- **WHAT THE EXERCISE ASKS**: Please output the section of the listing below that opens with the line containing "The two are" and closes with the line containing "What happens to", exactly and with nothing else.

————————

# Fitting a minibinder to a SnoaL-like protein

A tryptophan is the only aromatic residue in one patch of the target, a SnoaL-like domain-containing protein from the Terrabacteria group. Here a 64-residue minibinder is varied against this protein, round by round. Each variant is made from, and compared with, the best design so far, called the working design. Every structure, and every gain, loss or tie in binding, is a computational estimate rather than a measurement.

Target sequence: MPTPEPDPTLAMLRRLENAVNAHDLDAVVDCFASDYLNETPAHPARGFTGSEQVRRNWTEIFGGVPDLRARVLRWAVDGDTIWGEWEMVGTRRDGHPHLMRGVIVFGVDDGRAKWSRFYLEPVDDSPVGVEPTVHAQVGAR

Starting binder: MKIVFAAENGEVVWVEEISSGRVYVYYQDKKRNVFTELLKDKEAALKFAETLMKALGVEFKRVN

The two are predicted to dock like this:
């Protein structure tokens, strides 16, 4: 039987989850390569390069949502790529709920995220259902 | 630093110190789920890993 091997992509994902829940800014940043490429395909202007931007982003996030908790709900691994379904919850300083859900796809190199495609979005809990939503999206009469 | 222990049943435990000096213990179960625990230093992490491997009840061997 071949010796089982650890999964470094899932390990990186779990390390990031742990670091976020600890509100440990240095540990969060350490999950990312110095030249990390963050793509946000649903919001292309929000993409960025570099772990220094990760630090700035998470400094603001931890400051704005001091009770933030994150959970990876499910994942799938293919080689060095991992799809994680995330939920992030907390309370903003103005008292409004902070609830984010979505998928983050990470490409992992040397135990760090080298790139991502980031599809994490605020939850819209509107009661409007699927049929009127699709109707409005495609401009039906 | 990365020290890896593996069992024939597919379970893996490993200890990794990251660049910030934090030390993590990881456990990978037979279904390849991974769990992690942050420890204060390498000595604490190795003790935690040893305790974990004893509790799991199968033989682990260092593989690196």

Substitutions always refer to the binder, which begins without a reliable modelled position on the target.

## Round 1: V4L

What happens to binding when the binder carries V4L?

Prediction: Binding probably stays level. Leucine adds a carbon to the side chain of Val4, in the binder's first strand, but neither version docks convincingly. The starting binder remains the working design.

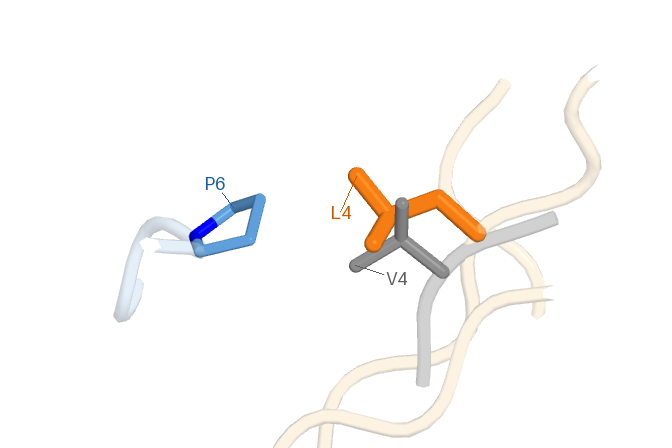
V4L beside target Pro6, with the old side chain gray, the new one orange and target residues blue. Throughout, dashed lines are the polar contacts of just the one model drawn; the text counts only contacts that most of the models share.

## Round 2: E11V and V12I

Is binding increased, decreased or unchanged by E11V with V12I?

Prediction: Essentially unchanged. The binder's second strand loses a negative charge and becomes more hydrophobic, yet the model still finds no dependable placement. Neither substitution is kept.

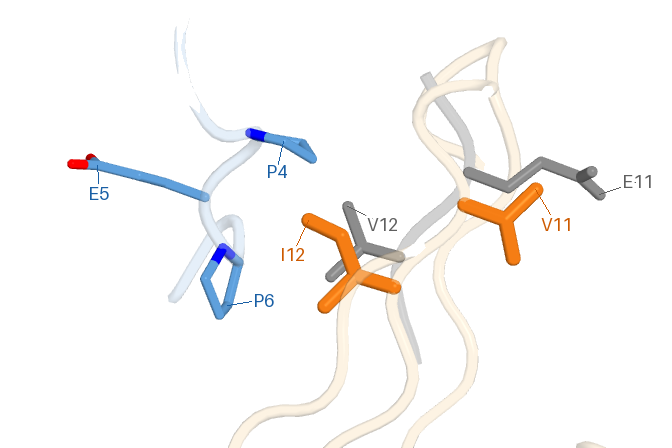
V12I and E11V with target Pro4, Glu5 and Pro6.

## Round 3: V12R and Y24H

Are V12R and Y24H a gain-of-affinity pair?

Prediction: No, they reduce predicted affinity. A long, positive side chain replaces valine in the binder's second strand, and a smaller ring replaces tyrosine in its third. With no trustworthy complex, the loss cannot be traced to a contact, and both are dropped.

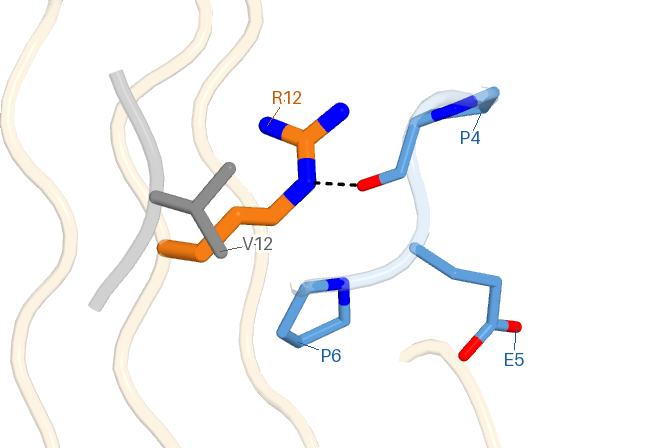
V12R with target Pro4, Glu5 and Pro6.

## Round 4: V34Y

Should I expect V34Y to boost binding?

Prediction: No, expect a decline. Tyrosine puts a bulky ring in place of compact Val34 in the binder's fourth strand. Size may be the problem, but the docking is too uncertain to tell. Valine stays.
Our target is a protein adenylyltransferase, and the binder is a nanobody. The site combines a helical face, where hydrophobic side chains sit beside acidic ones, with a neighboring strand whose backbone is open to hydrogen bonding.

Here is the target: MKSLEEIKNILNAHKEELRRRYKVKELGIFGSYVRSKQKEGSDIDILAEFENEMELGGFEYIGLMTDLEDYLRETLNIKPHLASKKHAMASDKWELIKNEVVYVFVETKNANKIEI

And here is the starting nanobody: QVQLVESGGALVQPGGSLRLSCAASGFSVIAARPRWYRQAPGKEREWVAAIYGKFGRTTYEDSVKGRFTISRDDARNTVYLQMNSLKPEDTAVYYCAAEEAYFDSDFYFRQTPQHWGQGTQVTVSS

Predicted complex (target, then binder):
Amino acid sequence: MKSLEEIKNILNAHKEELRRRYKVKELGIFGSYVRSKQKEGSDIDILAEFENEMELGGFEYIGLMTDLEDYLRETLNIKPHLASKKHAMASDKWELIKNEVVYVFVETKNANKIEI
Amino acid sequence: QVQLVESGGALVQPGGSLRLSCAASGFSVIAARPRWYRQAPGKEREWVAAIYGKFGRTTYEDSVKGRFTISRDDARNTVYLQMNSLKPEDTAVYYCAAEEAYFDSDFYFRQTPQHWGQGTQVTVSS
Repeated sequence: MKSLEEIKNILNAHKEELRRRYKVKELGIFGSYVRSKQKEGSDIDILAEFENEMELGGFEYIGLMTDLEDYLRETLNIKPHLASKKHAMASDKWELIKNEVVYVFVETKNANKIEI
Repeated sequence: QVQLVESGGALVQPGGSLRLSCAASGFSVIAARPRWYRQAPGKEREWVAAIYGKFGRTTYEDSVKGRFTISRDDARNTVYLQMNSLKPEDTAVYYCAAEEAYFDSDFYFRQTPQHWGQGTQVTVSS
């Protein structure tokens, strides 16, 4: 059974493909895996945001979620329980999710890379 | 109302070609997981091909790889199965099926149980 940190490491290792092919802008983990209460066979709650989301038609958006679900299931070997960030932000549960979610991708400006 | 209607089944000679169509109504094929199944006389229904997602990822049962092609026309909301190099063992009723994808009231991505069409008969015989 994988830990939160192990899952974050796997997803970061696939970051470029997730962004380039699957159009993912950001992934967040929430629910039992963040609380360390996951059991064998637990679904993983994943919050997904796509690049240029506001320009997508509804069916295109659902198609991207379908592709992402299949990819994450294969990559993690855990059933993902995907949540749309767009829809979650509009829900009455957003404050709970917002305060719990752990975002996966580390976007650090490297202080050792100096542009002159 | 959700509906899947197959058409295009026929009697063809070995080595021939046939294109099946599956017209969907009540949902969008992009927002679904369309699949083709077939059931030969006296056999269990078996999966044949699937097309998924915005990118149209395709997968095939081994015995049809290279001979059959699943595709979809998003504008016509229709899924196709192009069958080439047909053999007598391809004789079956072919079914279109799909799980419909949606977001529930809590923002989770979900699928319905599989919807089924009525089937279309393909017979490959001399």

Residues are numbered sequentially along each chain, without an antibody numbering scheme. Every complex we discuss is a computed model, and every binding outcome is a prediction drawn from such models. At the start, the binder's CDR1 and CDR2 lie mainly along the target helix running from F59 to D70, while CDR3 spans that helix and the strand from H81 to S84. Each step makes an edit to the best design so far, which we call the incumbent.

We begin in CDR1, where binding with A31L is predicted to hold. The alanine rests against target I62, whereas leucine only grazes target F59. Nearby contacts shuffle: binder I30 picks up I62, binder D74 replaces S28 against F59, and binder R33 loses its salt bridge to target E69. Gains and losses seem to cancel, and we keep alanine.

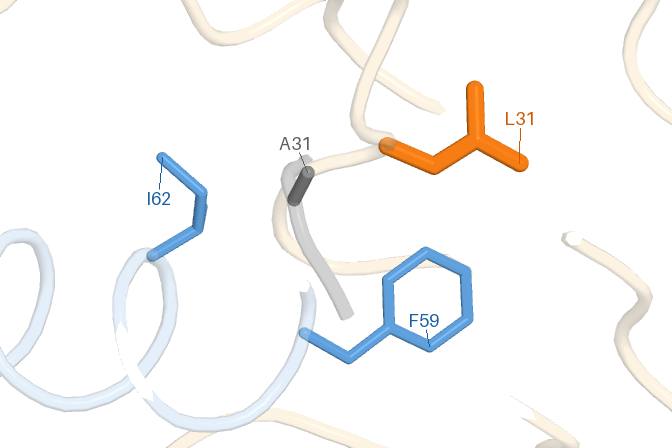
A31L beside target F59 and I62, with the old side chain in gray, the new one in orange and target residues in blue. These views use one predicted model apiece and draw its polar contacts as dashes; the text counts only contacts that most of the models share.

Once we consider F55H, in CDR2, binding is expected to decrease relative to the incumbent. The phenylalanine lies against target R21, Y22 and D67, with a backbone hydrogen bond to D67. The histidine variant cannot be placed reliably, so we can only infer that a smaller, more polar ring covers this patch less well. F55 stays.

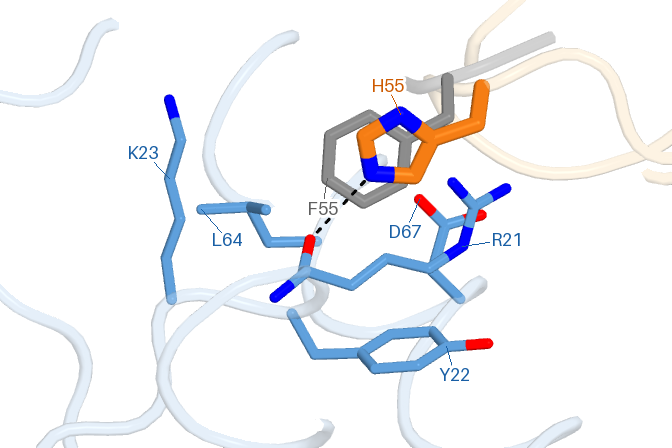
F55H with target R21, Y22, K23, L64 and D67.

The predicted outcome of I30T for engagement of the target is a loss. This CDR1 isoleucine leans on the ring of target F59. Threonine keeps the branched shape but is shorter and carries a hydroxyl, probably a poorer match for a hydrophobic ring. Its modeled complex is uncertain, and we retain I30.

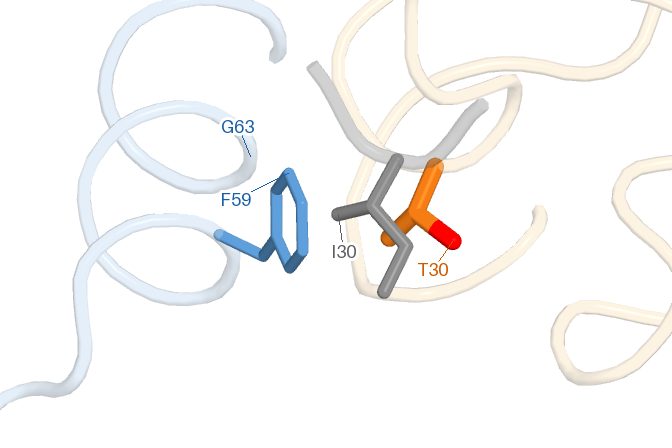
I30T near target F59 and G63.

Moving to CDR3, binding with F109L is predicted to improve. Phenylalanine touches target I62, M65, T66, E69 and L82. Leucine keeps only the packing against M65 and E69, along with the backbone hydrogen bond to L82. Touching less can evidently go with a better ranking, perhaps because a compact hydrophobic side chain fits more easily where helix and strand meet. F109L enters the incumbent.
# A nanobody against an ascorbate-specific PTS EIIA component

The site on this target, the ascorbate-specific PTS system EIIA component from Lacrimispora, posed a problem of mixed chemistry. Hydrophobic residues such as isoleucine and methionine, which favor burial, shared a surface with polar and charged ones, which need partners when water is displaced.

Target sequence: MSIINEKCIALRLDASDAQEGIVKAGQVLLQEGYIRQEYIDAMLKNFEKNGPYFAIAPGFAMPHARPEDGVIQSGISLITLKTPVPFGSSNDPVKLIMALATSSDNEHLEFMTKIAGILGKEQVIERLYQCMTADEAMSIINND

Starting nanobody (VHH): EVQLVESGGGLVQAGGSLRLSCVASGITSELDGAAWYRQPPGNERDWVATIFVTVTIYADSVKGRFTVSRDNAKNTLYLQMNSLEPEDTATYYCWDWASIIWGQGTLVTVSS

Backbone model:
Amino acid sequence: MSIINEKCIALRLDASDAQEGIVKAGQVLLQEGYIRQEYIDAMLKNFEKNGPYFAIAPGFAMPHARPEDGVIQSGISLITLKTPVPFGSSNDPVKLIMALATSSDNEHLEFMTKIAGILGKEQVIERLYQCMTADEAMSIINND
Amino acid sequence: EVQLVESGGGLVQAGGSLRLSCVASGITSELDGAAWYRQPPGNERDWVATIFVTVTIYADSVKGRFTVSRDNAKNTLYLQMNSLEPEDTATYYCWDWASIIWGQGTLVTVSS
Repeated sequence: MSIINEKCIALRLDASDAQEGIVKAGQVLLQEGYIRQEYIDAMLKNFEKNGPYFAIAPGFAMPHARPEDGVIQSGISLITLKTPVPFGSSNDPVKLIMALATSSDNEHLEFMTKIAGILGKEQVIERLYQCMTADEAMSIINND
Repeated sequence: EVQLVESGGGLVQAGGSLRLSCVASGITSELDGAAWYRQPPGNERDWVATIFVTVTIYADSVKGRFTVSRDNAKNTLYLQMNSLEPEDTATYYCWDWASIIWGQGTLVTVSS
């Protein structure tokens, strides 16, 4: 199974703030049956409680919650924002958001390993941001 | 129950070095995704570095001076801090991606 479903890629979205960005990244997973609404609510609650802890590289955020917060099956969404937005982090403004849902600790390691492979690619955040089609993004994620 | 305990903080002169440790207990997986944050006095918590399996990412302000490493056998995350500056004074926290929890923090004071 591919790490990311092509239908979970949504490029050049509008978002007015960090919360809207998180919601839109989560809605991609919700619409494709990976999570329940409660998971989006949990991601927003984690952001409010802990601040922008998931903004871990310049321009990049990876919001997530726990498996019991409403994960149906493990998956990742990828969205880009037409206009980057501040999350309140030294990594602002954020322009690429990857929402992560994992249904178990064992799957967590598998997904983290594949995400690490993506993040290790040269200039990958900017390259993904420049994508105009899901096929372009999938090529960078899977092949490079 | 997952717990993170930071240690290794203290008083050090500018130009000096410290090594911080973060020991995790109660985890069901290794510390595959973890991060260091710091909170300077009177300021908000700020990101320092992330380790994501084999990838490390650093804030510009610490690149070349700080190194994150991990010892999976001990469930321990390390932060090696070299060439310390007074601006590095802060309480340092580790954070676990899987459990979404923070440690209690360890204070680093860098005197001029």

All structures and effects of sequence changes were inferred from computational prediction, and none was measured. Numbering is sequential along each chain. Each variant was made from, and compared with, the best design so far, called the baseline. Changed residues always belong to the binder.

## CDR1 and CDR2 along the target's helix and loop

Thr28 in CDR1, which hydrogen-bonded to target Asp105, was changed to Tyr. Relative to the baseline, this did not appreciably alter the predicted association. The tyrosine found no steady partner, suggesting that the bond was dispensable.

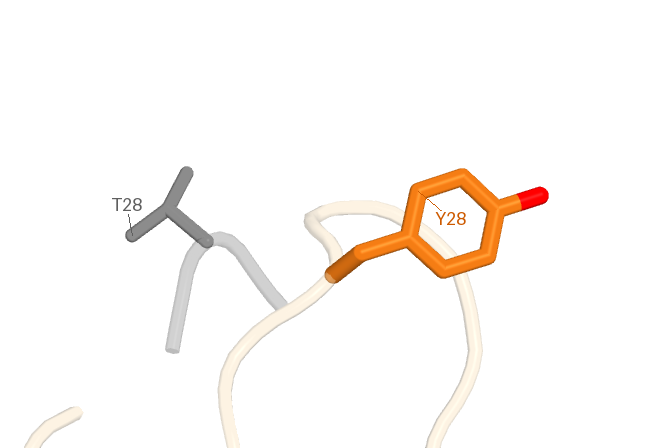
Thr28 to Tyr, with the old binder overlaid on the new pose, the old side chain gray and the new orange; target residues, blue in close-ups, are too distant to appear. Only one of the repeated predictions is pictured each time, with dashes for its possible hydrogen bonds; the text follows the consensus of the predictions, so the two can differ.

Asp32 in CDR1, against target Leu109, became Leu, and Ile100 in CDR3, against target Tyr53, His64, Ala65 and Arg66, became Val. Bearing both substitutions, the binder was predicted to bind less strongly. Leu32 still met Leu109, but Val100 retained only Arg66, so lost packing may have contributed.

————————

- **ANSWER TO THE EXERCISE**:
The two are predicted to dock like this:
């Protein structure tokens, strides 16, 4: 039987989850390569390069949502790529709920995220259902 | 630093110190789920890993 091997992509994902829940800014940043490429395909202007931007982003996030908790709900691994379904919850300083859900796809190199495609979005809990939503999206009469 | 222990049943435990000096213990179960625990230093992490491997009840061997 071949010796089982650890999964470094899932390990990186779990390390990031742990670091976020600890509100440990240095540990969060350490999950990312110095030249990390963050793509946000649903919001292309929000993409960025570099772990220094990760630090700035998470400094603001931890400051704005001091009770933030994150959970990876499910994942799938293919080689060095991992799809994680995330939920992030907390309370903003103005008292409004902070609830984010979505998928983050990470490409992992040397135990760090080298790139991502980031599809994490605020939850819209509107009661409007699927049929009127699709109707409005495609401009039906 | 990365020290890896593996069992024939597919379970893996490993200890990794990251660049910030934090030390993590990881456990990978037979279904390849991974769990992690942050420890204060390498000595604490190795003790935690040893305790974990004893509790799991199968033989682990260092593989690196």

Substitutions always refer to the binder, which begins without a reliable modelled position on the target.

## Round 1: V4L

What happens to binding when the binder carries V4L?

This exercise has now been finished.